Nouvelles Vagues (29th June to 9th September 2013) is a sprawling exhibition. A collaboration between the Palais de Tokyo in Paris and the Comite professional des galleries d’art (the professional galleries committee), twenty-three projects curated by 21 international young curators from 13 different countries either working individually or within groups are presented in the Palais de Tokyo’s cavernous, modernist space (inaugurated in 1937 on the occasion of an international exhibition for technology and the arts). Meanwhile, thirty galleries in Paris have also invited young curators to stage shows within the framework of the exhibition and its aim to present contemporary art’s ‘new ecosystem’. 

The result is a constellation of constellations. At the Palais de Tokyo, individual exhibitions exist side-by-side, at once in relation and independent of each other, from File Not Found (artists Randy Chan, Zaki Razak, Lee Wen, and Joel Yuen); Anthea Buys and Mikhael Subotzky’s This House, in which works by five artists (including Gordon Matta-Clark) explore the notion of structure (most literally in the site-specific construction by Serge-Alain Nitegeka); to A History of Inspiration (curated by Adnan Yildiz), The Floating Admiral (by Cartel de Kunst) and Le Club des Sous l’Eau named after the first diver’s club in the world founded by Jean Painlevé with Captain Yves Le Prieur (curated by Fanny Schulmann and Gallien Déjean). There are various other site interventions by Hicham Berrada, Nina Childress, Gonçalo Sena, and Toiletpaper magazine, not to mention a Guerilla Girls project.

On its official map, the exhibition begins with La Méthode Jacobsen, curated by Marc Bembekoff.
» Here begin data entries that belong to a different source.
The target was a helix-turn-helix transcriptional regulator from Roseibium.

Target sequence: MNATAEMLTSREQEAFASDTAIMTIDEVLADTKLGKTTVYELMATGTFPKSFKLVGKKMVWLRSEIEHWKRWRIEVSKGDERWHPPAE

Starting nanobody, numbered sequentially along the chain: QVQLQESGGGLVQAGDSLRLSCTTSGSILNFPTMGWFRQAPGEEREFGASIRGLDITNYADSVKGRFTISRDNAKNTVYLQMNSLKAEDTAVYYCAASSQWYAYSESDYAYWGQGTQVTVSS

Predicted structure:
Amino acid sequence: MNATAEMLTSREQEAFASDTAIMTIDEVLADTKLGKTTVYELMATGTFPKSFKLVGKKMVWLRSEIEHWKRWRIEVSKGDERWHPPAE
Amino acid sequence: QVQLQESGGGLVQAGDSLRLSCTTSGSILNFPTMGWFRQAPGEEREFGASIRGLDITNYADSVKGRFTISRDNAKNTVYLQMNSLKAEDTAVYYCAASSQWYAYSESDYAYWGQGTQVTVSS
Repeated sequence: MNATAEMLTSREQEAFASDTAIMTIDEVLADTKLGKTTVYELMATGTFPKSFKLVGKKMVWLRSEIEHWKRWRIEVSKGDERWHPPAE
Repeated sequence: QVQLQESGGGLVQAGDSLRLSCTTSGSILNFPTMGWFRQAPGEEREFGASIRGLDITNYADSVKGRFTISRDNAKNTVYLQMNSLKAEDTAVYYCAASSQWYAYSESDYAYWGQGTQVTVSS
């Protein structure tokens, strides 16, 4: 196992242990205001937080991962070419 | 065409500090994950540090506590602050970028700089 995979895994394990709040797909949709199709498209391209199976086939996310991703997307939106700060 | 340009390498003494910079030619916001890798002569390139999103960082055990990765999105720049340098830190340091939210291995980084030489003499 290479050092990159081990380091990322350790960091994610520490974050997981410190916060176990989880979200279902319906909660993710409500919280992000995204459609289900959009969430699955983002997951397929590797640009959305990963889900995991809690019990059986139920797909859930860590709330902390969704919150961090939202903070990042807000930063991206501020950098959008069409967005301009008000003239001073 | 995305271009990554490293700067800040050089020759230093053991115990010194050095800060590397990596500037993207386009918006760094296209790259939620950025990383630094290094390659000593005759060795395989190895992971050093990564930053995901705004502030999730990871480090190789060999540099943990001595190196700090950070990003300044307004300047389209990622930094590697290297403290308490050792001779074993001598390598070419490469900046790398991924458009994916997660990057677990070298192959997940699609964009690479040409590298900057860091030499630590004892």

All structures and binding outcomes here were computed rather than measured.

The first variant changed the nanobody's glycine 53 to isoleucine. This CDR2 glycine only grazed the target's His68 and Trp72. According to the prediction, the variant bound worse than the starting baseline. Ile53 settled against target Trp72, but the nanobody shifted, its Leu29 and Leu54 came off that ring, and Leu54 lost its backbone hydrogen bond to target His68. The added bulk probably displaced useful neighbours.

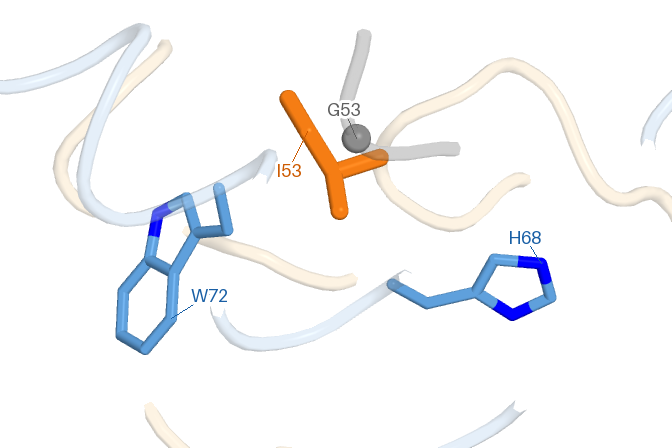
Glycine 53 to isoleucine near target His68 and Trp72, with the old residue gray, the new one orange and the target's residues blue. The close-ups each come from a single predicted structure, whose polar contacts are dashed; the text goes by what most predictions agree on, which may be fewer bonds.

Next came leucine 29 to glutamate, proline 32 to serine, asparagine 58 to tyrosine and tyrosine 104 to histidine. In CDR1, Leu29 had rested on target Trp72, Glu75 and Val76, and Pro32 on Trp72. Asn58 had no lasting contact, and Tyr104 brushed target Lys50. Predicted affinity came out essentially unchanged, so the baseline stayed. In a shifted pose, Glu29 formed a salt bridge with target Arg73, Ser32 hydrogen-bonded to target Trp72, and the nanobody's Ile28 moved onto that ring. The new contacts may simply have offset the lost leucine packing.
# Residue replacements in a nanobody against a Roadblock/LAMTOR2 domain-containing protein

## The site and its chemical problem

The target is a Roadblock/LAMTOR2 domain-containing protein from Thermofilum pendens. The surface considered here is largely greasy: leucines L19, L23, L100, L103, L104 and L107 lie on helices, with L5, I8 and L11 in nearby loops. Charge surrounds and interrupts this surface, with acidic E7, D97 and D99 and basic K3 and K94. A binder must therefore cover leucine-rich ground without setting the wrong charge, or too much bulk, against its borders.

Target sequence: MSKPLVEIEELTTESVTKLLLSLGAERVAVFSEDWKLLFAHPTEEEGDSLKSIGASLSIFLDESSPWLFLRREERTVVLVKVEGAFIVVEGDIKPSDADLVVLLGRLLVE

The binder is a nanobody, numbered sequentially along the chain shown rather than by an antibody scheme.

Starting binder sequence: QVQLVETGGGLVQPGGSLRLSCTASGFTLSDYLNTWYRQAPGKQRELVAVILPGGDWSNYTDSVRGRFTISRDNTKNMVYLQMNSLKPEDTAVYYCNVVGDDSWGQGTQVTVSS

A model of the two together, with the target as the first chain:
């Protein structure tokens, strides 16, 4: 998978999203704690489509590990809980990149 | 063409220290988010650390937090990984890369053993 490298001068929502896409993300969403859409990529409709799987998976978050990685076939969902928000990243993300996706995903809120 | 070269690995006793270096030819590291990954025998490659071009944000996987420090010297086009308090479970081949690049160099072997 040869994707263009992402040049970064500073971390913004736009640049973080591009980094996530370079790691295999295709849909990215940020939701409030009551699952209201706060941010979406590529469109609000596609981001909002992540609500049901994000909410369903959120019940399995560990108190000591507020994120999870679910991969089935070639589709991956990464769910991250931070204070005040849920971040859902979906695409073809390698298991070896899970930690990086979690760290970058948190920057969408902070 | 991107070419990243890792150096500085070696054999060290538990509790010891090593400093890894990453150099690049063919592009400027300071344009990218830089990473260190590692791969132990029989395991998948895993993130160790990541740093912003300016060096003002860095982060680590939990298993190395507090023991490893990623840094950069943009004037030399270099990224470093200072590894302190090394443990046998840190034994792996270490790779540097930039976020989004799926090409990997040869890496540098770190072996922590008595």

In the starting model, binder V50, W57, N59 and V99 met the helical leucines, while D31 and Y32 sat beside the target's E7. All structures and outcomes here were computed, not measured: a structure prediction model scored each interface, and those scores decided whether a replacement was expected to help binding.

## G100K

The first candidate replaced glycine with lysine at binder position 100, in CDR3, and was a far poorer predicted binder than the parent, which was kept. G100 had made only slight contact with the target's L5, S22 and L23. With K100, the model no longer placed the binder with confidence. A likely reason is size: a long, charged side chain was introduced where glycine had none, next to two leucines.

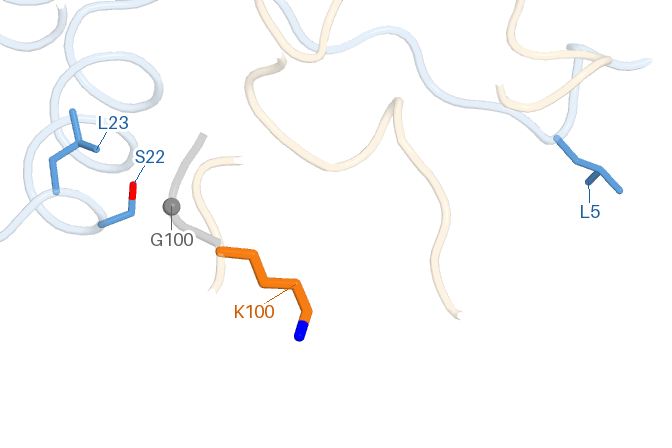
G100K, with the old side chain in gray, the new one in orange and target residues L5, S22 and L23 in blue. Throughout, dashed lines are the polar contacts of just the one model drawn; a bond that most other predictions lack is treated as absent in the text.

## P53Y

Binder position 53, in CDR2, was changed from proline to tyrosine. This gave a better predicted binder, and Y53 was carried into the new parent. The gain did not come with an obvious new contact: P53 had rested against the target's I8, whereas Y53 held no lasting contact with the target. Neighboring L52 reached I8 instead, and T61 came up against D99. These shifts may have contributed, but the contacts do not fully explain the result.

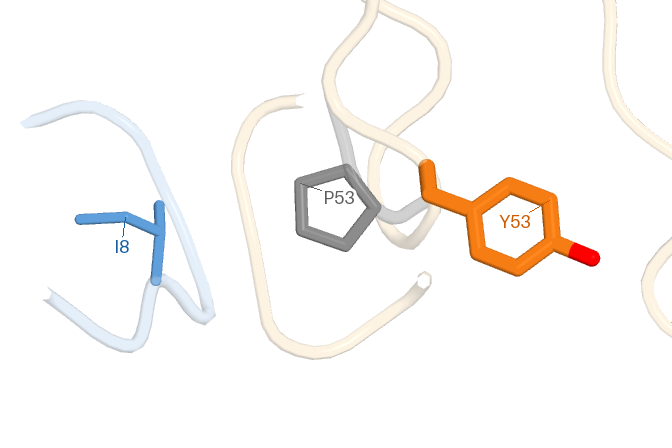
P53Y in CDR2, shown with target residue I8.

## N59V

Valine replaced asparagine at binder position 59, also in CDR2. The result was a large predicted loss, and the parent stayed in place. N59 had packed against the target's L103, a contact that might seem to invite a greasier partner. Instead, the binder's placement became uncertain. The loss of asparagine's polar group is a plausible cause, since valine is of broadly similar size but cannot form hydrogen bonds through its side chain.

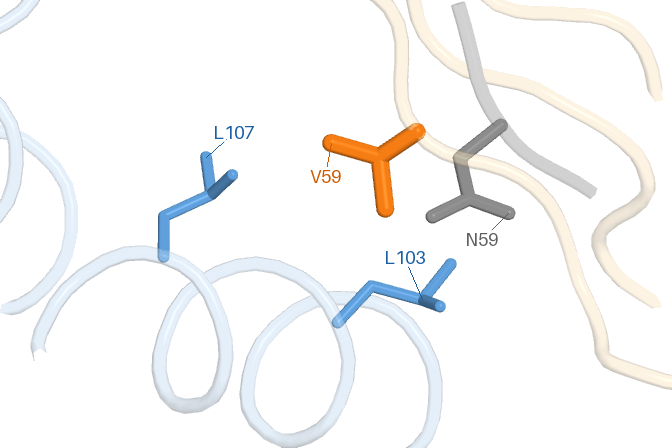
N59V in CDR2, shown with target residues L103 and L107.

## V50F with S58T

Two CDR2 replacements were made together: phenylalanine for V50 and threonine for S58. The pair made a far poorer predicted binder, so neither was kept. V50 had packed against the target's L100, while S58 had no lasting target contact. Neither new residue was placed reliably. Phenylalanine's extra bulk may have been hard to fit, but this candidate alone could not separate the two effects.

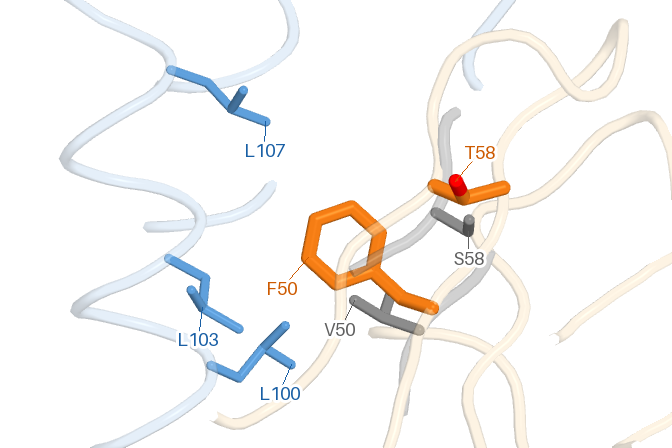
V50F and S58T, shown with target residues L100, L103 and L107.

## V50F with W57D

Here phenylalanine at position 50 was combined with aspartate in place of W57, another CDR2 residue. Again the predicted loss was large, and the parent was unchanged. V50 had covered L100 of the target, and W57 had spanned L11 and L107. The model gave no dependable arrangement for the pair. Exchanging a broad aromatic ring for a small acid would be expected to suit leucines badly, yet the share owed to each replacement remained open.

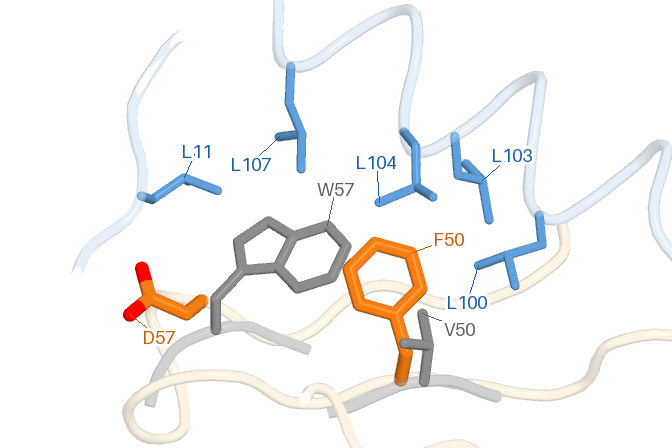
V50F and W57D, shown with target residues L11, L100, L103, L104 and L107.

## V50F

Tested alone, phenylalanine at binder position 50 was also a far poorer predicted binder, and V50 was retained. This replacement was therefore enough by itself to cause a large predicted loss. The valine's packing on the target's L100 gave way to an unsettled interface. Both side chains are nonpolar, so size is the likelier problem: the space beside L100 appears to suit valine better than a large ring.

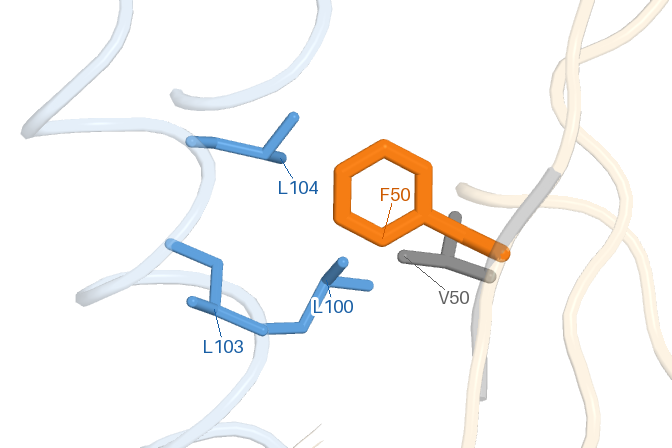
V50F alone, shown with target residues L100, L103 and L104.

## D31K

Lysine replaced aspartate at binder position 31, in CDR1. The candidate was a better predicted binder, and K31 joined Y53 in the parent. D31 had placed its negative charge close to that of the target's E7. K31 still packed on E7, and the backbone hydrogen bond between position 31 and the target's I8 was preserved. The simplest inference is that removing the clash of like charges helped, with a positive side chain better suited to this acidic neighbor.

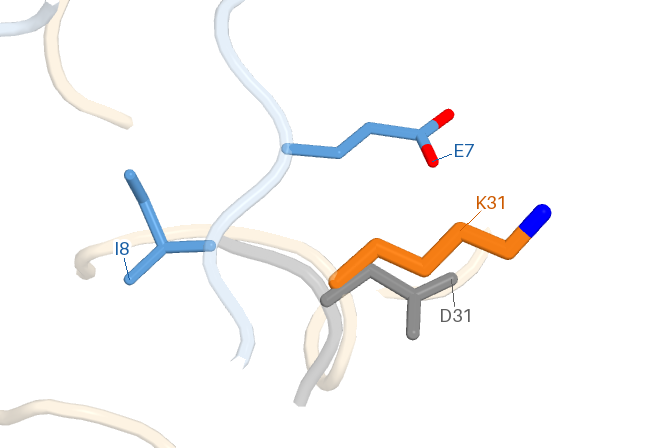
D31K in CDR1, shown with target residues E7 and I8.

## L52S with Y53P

To get here one must follow the hot pink tape (a colour once synonymous with Surrealist French fashion designer Elsa Schiaparelli) from the entrance down to level O, from where the tape traces a route across the exhibition’s three floors. Including artists Theo Turpin, Julie Bena and Feiko Beckers, La Méthode Jacobsen takes theories of neuromuscular relaxation and applies them to the exhibition format; video, photography, sculpture and installation work together to produce a hypnotic space. Somehow, it feels more like a grey rather than ‘white cube’.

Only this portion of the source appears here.